Barley sagte, ihrer Wahrnehmung nach seien die Menschen "total bereit" für die Europawahl. Den Bürgern sei bewusst, dass es hier um eine "Richtungsentscheidung" gehe. Ein Grund dafür sei der Brexit. Dieser habe gezeigt, was passiert, "wenn man Nationalisten auf den Leim geht" und sich in eine "nationale Sackgasse" begebe.

Viele Bürger fragten allerdings auch, was Europa eigentlich mit ihnen zu tun habe. "Unsere Antwort ist das soziale Europa", sagte Barley. Auch sie attackierte Kramp-Karrenbauer: Die CDU-Chefin "sagt Nein zu einem Europa der Bürger" und wolle stattdessen "ein Europa der Banken".

Am Nachmittag nahm der Parteikonvent einstimmig das Europawahlprogramm an. Darin fordern die Sozialdemokraten unter anderem einheitliche Regeln für die Höhe von Mindestlöhnen in Europa sowie Mindestsätze für die Unternehmensbesteuerung. Daneben spricht sich die SPD für eine europaweite Finanztransaktionssteuer aus, für ein schärferes Vorgehen gehen Steuervermeidung und für strengere Auflagen gegen Digitalkonzerne wie Google und Facebook.
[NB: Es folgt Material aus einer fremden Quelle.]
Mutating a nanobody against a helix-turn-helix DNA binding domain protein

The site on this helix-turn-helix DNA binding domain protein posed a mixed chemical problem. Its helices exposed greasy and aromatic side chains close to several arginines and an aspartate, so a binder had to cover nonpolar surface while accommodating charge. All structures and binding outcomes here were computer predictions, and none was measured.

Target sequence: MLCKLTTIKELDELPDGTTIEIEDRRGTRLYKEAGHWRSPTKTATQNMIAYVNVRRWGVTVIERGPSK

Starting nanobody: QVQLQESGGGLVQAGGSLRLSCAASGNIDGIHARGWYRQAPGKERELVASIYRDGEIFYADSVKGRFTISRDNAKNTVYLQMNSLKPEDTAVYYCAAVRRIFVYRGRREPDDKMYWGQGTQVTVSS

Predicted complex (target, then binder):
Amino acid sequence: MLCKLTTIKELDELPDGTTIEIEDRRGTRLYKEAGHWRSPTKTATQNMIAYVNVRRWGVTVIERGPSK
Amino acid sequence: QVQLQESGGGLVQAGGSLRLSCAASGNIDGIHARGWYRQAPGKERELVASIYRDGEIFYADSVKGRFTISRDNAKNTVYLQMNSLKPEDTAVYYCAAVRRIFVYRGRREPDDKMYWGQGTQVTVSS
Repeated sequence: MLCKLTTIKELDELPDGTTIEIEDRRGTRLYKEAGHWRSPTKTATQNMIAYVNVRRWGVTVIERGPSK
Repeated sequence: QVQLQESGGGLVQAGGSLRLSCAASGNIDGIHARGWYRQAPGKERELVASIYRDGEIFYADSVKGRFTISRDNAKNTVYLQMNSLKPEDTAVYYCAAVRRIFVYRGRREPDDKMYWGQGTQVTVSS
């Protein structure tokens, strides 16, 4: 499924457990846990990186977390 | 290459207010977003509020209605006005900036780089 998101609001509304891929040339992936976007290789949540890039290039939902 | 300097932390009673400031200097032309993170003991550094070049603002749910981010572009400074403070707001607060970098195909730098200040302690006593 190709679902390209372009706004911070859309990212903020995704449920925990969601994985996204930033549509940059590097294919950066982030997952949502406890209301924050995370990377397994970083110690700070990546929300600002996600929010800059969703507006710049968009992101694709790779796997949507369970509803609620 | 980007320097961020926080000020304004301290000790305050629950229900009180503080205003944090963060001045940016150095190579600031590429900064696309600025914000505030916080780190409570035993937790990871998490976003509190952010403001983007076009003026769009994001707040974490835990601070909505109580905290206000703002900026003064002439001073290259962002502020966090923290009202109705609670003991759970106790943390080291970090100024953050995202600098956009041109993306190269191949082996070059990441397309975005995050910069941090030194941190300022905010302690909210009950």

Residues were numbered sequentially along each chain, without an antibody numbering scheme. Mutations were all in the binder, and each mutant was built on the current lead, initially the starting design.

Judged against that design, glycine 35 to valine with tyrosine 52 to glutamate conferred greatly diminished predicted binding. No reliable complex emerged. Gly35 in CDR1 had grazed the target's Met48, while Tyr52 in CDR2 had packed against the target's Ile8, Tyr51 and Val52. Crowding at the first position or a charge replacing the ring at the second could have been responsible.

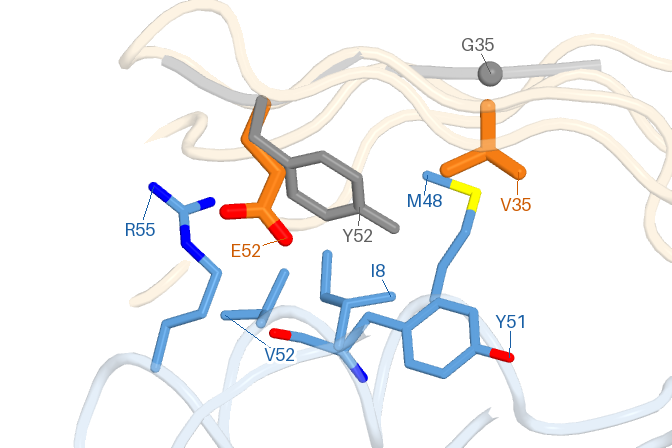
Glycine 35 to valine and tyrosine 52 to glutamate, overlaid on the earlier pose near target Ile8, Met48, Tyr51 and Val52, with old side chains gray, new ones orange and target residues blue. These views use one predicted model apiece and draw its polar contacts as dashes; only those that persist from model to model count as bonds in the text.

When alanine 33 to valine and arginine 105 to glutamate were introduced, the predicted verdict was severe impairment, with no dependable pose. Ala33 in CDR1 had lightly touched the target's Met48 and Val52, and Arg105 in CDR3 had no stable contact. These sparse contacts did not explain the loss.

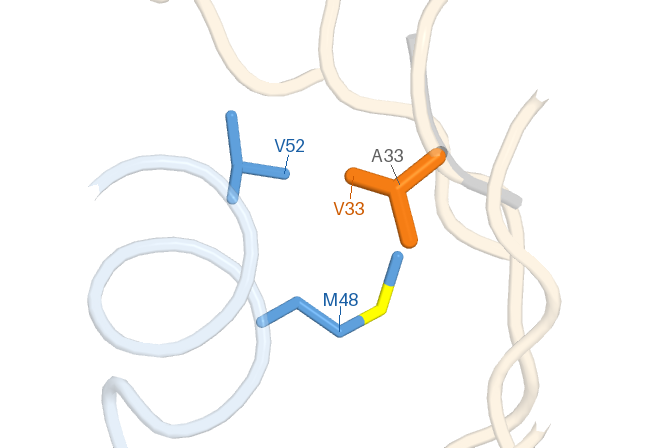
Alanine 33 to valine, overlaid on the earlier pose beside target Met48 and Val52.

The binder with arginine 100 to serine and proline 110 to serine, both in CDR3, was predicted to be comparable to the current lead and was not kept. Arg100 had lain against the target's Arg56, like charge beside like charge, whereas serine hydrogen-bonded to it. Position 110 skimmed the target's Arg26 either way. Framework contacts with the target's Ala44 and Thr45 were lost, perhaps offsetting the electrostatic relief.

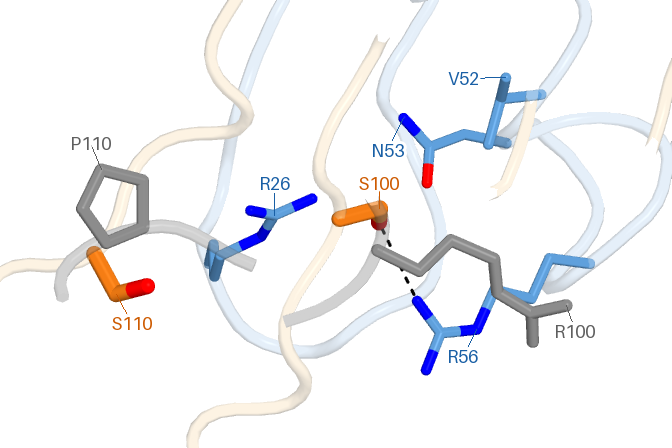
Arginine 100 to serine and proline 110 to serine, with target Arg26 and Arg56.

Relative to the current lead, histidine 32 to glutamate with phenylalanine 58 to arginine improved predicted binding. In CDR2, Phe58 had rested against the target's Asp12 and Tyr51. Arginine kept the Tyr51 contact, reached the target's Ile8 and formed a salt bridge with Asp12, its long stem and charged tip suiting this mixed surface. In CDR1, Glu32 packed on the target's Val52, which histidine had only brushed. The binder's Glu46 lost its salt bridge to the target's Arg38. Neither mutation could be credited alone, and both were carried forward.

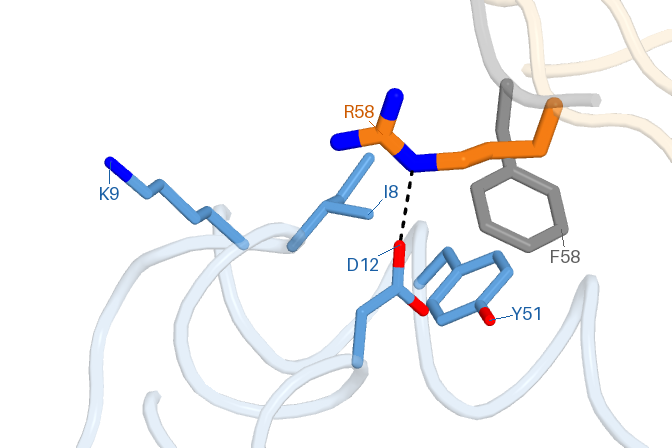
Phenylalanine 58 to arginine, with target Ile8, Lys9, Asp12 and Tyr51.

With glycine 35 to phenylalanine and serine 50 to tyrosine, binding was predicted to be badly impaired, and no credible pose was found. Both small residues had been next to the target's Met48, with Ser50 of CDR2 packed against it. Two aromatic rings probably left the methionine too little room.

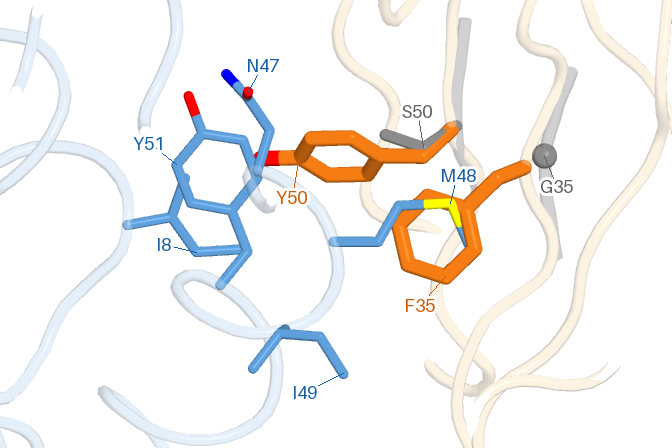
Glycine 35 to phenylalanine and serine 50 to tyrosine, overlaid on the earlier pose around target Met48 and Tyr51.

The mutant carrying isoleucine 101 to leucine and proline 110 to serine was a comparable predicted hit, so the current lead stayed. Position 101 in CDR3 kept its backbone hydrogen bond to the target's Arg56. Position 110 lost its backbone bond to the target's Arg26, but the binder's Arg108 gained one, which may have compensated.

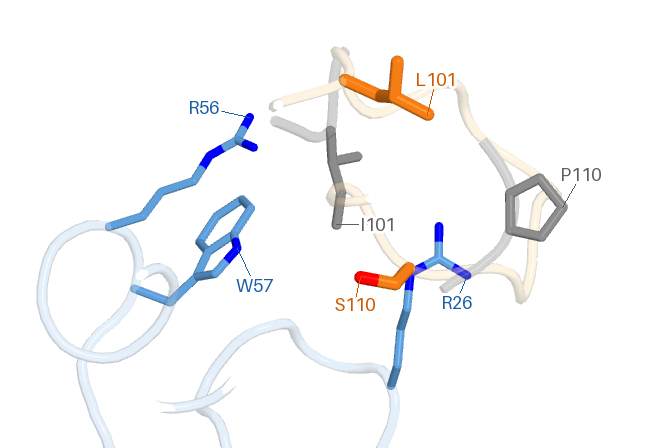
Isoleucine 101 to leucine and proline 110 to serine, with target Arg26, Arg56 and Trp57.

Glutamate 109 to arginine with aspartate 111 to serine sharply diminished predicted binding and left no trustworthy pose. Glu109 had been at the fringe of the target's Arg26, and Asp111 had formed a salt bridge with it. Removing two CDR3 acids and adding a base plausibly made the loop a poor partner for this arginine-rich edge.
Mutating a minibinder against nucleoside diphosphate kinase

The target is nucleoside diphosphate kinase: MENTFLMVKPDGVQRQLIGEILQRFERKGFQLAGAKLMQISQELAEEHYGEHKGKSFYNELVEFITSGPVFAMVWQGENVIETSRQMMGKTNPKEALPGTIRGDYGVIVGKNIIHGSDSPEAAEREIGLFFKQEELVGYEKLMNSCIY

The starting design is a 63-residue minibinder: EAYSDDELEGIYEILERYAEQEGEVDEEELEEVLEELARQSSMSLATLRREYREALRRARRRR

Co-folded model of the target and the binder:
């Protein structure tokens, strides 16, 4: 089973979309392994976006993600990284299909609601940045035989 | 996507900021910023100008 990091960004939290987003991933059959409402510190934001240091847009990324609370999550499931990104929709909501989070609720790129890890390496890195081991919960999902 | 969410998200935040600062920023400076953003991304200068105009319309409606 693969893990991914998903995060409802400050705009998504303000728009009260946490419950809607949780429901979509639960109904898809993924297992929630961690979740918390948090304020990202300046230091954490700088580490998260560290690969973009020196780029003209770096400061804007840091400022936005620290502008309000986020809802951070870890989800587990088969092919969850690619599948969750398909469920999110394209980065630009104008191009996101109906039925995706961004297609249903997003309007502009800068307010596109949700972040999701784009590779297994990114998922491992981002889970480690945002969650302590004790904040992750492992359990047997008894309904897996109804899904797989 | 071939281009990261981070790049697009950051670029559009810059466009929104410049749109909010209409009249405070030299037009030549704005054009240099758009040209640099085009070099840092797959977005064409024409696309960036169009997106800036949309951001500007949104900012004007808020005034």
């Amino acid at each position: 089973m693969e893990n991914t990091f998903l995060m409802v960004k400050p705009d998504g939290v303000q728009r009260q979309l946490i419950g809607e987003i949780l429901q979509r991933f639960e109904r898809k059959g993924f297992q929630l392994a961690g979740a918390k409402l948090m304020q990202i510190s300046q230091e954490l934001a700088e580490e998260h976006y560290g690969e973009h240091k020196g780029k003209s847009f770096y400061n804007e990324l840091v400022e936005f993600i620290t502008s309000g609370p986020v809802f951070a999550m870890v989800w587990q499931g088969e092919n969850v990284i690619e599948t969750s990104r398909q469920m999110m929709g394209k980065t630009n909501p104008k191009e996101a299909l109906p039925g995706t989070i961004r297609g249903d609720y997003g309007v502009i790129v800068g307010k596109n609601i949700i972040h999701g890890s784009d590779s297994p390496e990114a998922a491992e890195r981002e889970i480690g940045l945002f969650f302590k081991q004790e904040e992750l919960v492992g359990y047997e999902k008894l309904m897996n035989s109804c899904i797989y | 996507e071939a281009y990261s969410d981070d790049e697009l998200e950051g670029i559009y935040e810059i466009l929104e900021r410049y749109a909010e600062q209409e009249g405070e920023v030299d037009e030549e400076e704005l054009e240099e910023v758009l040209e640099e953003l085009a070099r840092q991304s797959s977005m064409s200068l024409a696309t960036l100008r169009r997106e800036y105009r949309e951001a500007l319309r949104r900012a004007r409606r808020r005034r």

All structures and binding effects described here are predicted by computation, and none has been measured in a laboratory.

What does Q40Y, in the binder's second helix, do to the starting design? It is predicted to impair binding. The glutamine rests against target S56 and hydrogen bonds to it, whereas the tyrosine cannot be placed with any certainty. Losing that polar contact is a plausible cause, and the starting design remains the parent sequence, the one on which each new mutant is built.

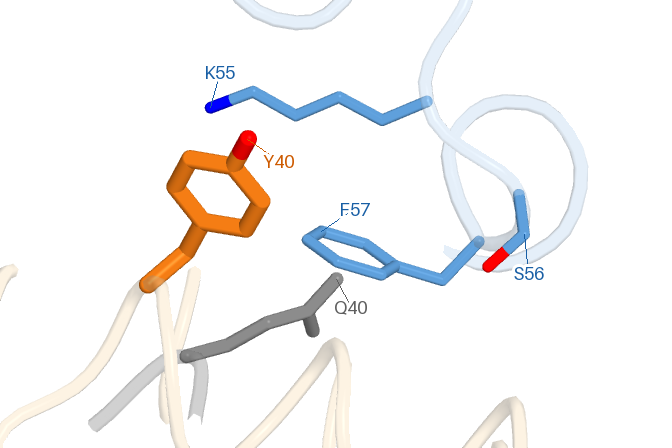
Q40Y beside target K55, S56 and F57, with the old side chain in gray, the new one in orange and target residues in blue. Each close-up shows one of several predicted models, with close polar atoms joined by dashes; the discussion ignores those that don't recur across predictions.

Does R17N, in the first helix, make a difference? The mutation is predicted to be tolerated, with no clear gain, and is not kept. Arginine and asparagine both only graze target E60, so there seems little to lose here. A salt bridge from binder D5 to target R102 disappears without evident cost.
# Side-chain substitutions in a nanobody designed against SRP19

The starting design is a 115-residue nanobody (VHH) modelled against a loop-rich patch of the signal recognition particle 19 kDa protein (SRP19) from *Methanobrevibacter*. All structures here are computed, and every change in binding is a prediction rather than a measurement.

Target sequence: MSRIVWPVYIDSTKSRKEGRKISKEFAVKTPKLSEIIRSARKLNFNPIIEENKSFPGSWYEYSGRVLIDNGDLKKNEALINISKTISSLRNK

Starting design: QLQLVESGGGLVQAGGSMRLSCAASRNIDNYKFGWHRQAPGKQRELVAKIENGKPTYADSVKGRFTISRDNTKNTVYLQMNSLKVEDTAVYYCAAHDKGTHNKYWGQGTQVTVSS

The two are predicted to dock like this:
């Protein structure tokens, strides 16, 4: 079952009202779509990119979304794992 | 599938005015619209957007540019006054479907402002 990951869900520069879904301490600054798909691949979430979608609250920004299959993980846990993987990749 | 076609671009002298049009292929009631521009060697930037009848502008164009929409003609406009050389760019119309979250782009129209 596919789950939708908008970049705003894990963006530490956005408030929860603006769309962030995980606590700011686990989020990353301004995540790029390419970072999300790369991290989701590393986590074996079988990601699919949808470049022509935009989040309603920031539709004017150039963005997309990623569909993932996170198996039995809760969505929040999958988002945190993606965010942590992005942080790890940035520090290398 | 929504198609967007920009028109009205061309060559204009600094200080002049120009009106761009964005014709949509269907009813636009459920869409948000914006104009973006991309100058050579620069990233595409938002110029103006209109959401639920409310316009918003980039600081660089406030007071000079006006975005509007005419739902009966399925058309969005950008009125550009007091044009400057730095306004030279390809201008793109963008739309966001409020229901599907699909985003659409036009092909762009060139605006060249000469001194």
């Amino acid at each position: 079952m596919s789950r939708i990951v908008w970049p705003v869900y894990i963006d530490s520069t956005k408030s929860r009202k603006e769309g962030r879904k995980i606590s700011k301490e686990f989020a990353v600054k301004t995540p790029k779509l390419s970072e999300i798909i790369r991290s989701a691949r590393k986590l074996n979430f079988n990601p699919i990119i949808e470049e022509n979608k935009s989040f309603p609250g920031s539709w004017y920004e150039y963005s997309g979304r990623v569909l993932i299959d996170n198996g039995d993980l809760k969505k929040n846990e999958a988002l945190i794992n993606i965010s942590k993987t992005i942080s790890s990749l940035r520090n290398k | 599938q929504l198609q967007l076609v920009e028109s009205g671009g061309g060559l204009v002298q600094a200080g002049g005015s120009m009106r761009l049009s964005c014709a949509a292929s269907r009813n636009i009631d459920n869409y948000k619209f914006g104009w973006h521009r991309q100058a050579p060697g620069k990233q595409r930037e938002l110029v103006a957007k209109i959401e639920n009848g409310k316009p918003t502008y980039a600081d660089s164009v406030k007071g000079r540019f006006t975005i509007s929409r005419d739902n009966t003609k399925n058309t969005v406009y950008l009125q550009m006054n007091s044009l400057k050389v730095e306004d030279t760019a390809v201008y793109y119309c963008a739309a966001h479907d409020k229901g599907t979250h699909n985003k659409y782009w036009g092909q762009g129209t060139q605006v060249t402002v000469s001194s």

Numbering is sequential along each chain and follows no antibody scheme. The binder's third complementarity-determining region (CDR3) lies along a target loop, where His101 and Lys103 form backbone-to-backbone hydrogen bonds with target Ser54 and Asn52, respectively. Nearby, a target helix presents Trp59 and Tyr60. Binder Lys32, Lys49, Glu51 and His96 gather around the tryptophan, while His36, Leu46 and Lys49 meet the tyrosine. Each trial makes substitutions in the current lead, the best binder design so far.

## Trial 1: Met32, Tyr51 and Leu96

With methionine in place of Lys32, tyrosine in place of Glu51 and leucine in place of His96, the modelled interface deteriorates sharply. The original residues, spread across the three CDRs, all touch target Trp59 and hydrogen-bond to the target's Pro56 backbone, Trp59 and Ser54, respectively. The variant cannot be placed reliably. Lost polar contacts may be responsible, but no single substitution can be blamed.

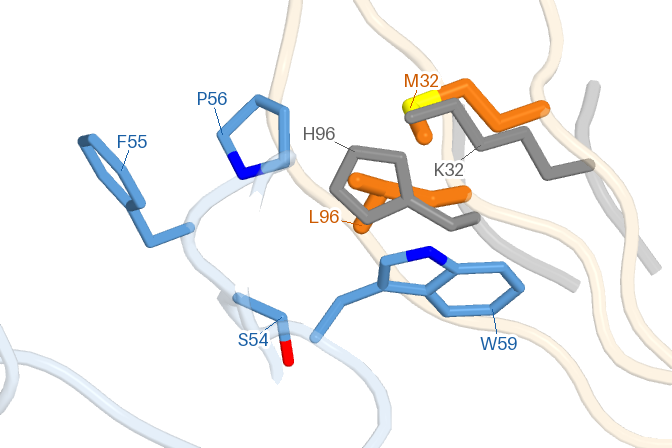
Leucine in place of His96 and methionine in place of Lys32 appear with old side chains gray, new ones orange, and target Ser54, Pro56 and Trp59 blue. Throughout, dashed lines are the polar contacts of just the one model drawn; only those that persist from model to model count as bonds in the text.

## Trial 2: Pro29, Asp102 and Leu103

In Fragen der Inneren Sicherheit plädieren die Sozialdemokraten für eine engere Kooperation der Sicherheitsbehörden in Europa. Im Umgang mit Flüchtlingen fordern sie einen "solidarischen Verteilungsschlüssel".

Von ihrem Ergebnis bei der Europawahl 2014 mit 27,3 Prozent sind die Sozialdemokraten in Umfragen derzeit weit entfernt. Verschiedene Erhebungen sagten ihnen für die Abstimmung am 26. Mai zuletzt etwa 16 bis 18 Prozent voraus, ungefähr so viel wie den Grünen und deutlich weniger als der Union.